Kondisi Laras dan Adinda

65 24 3
                                    

💐

"Udah siap? Kita nggak akan kelihatan mencurigakan, kan?" bisik Soraya takut apa yang mereka lakukan membuat Laras tersinggung.

"Nggak. Udah, yuk! Kita pemanasan dulu," ajak Yuni. Mereka berdua akan jogging pagi, Gendis dan Endah menyusul karena masih asa urusan di rumah.

Jalan kaki dengan ritme pelan dilakukan, menyapa tetangga-tetangga sebelum menuju ke arah rumah Laras.

Dari semua rumah, memang rumah yang Laras tinggali terlalu mencolok dengan kondisi yang cukup miris.

Satu kali putaran dilakukan Yuni dan Soraya sambil memata-matai, lantas mereka ke arah lapangan RT. Di sana sudah ada Endah dan Gendis yang juga memakai baju olahraga training warna pink.

"Laras di rumah, kan?" lirih Endah.

"Ada, tadi kedengeran lagi cuci baju. Ada air ngalir dari arah selokan, bau pewangi juga," jawab Yuni.

"Yaudah, yok. Inget, kalau ditanya bilang kita habis muterin komplek dari setengah jam lalu," ujar Gendis. Keempatnya berjalan ke arah rumah Laras.

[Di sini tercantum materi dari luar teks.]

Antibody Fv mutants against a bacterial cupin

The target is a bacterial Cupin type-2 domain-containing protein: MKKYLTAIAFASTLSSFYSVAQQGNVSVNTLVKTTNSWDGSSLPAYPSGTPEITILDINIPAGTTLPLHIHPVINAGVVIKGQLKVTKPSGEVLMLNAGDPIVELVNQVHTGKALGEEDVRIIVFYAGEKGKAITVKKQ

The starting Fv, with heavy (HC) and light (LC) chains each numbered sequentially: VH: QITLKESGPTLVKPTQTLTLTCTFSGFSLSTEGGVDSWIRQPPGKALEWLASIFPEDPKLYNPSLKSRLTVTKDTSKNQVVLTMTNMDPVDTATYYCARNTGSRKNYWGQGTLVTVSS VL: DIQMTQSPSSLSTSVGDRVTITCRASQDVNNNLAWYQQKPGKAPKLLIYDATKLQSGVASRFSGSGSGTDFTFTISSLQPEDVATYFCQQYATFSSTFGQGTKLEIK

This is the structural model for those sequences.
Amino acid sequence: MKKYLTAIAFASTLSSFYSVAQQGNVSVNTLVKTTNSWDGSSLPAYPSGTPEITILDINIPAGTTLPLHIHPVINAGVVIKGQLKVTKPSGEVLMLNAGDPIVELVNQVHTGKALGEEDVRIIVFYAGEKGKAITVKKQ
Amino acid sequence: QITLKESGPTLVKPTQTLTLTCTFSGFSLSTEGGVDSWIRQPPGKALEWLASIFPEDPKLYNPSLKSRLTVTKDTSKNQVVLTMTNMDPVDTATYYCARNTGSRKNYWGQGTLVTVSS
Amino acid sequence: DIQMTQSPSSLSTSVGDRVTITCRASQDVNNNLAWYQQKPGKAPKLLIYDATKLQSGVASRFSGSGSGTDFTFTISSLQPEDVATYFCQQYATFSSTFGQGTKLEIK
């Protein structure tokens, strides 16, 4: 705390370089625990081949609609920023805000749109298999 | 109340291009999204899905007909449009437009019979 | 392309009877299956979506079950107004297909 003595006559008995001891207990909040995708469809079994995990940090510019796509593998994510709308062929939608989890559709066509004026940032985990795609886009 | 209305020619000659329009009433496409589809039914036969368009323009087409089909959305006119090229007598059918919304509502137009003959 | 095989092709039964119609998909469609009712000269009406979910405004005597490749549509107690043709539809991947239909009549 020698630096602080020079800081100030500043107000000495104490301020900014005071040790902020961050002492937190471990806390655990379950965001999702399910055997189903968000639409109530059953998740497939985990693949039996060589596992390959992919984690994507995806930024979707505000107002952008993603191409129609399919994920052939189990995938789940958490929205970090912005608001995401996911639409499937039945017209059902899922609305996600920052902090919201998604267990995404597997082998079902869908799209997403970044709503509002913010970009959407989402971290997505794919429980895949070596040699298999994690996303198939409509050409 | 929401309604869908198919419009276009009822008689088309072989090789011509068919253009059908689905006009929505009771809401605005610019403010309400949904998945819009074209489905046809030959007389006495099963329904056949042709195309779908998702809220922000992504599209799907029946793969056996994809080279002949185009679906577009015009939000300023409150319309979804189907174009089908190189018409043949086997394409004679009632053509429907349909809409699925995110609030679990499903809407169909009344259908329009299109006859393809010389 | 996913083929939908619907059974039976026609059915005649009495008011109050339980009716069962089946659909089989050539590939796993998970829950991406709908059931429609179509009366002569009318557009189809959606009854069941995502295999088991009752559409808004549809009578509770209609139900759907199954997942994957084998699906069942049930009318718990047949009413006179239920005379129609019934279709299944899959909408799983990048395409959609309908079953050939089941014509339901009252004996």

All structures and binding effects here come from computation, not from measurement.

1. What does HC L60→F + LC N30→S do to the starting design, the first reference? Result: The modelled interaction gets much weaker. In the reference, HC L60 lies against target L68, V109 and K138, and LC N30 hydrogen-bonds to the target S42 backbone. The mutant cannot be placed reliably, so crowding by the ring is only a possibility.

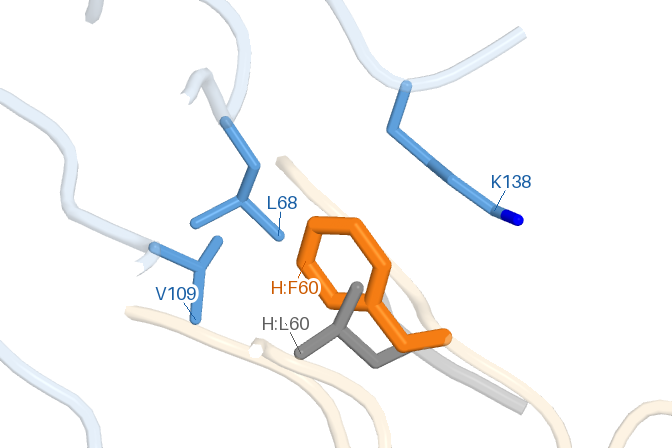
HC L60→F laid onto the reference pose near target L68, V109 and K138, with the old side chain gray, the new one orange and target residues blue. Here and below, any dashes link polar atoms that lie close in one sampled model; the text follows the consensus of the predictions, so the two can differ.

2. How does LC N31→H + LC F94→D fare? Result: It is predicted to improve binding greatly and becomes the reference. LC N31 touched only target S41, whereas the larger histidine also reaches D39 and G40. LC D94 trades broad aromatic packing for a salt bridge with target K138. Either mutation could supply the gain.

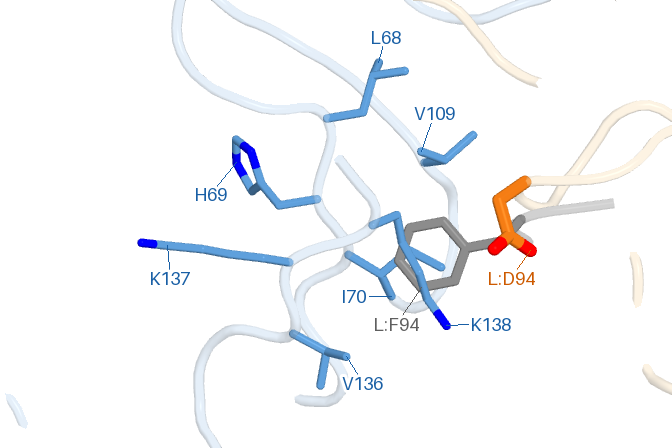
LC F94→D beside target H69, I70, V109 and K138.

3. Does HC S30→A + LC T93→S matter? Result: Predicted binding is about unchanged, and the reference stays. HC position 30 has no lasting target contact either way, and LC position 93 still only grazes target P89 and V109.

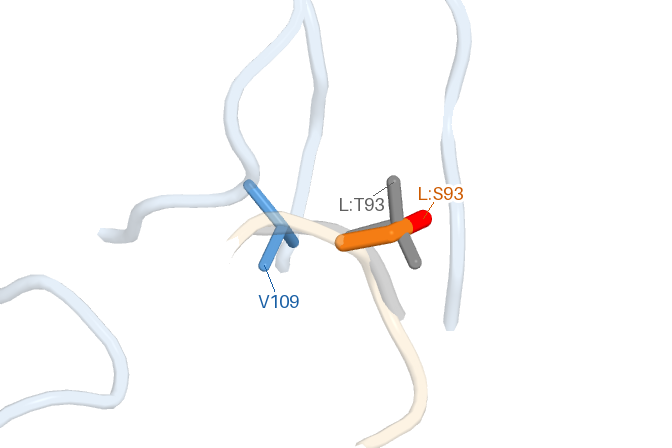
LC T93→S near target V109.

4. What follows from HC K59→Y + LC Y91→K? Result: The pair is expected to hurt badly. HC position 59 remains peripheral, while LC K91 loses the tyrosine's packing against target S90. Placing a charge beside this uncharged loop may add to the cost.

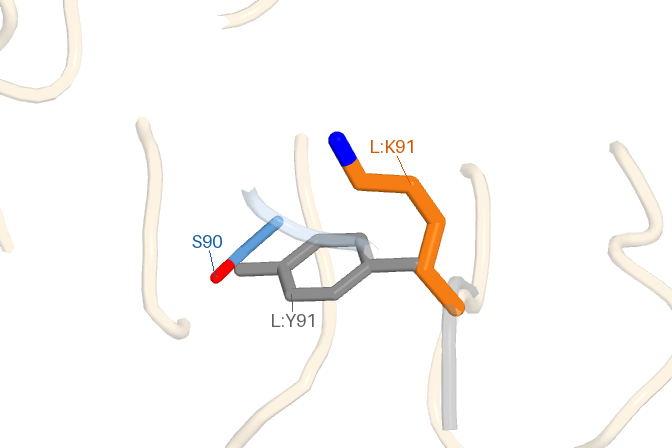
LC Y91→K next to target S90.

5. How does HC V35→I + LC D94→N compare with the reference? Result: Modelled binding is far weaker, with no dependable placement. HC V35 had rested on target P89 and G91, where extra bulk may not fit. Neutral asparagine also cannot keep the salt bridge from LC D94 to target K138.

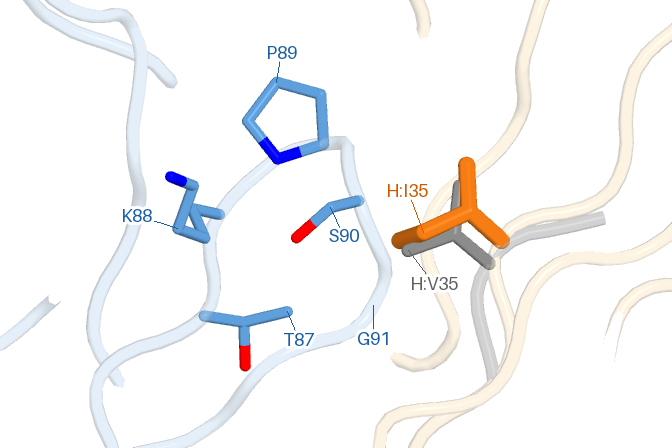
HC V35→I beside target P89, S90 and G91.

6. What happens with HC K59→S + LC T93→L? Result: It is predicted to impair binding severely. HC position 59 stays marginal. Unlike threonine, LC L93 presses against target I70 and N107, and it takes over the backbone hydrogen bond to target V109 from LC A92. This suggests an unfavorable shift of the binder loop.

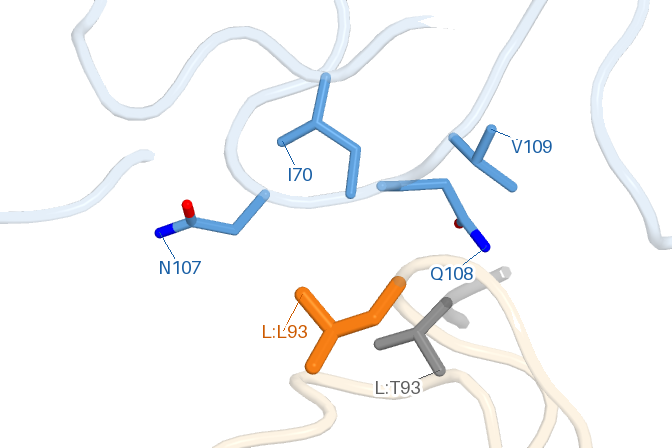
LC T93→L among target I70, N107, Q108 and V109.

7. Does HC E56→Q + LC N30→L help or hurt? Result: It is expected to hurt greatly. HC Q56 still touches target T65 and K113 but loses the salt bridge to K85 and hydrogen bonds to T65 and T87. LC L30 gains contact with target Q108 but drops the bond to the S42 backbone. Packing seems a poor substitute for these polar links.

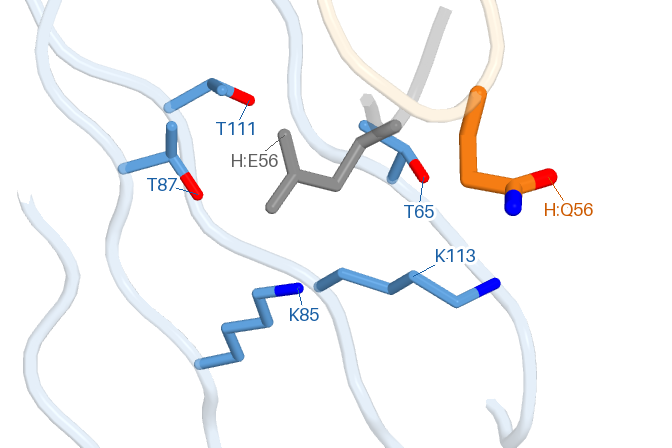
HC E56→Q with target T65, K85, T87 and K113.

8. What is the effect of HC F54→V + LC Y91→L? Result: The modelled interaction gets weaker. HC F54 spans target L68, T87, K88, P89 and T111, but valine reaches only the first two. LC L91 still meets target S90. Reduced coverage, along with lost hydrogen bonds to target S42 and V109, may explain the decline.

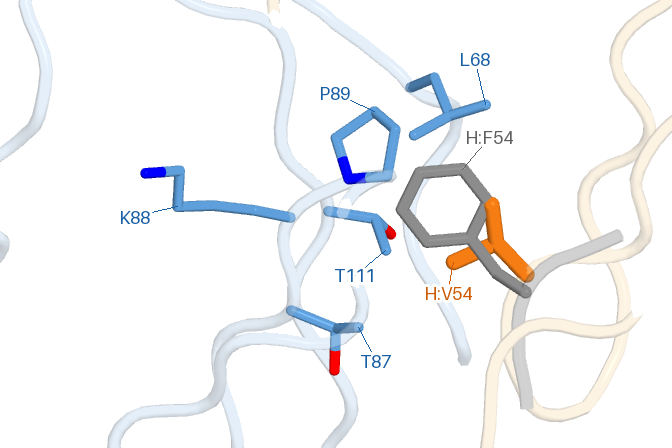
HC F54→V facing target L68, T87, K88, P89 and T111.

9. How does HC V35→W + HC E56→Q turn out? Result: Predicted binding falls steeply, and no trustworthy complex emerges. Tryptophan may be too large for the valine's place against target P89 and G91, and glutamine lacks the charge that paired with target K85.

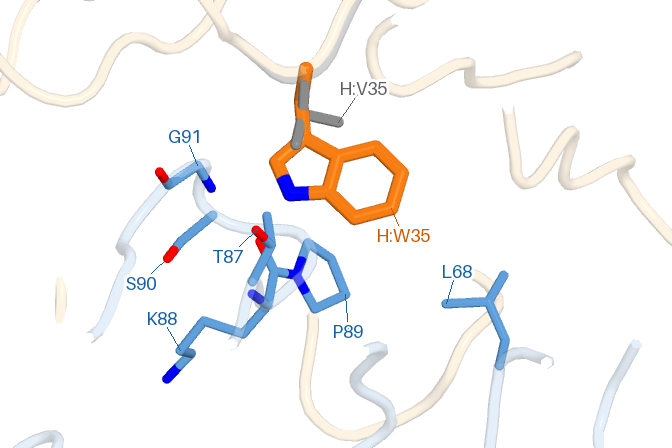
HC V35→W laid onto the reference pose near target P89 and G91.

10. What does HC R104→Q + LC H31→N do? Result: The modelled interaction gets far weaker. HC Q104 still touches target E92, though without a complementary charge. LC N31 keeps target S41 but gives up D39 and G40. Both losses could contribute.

Bangunan dua tingkat itu terlihat sudah mengelupas cat temboknya, pagar juga mulai berkarat, plafon ada yang copot-copot, terlihat kotor dan kumuh.

"Ras, Larasss!" panggil Endah.

"Assalamualaikum, Laras," sambung Yuni.

"Waalaikumsalam!" sahutnya dari dalam. Laras keluar dengan pakaian yang basah bagian bawah. Daster kembang-kembang warna hijau itu terlihat sudah kusut. "Lho, kalian ... ada apa pagi-pagi ke sini?" Laras membuka gembok pagar lalu ia mengajak teman-temannya masuk.

Akan tetapi ia lupa, rumahnya begitu pengap. Bau kayu lapuk belum lagi kondisi cat yang pudar.

"Udah lama nggak masuk ke rumahmu, Ras, lagi ngapain?" Soraya melepaskan sepatu.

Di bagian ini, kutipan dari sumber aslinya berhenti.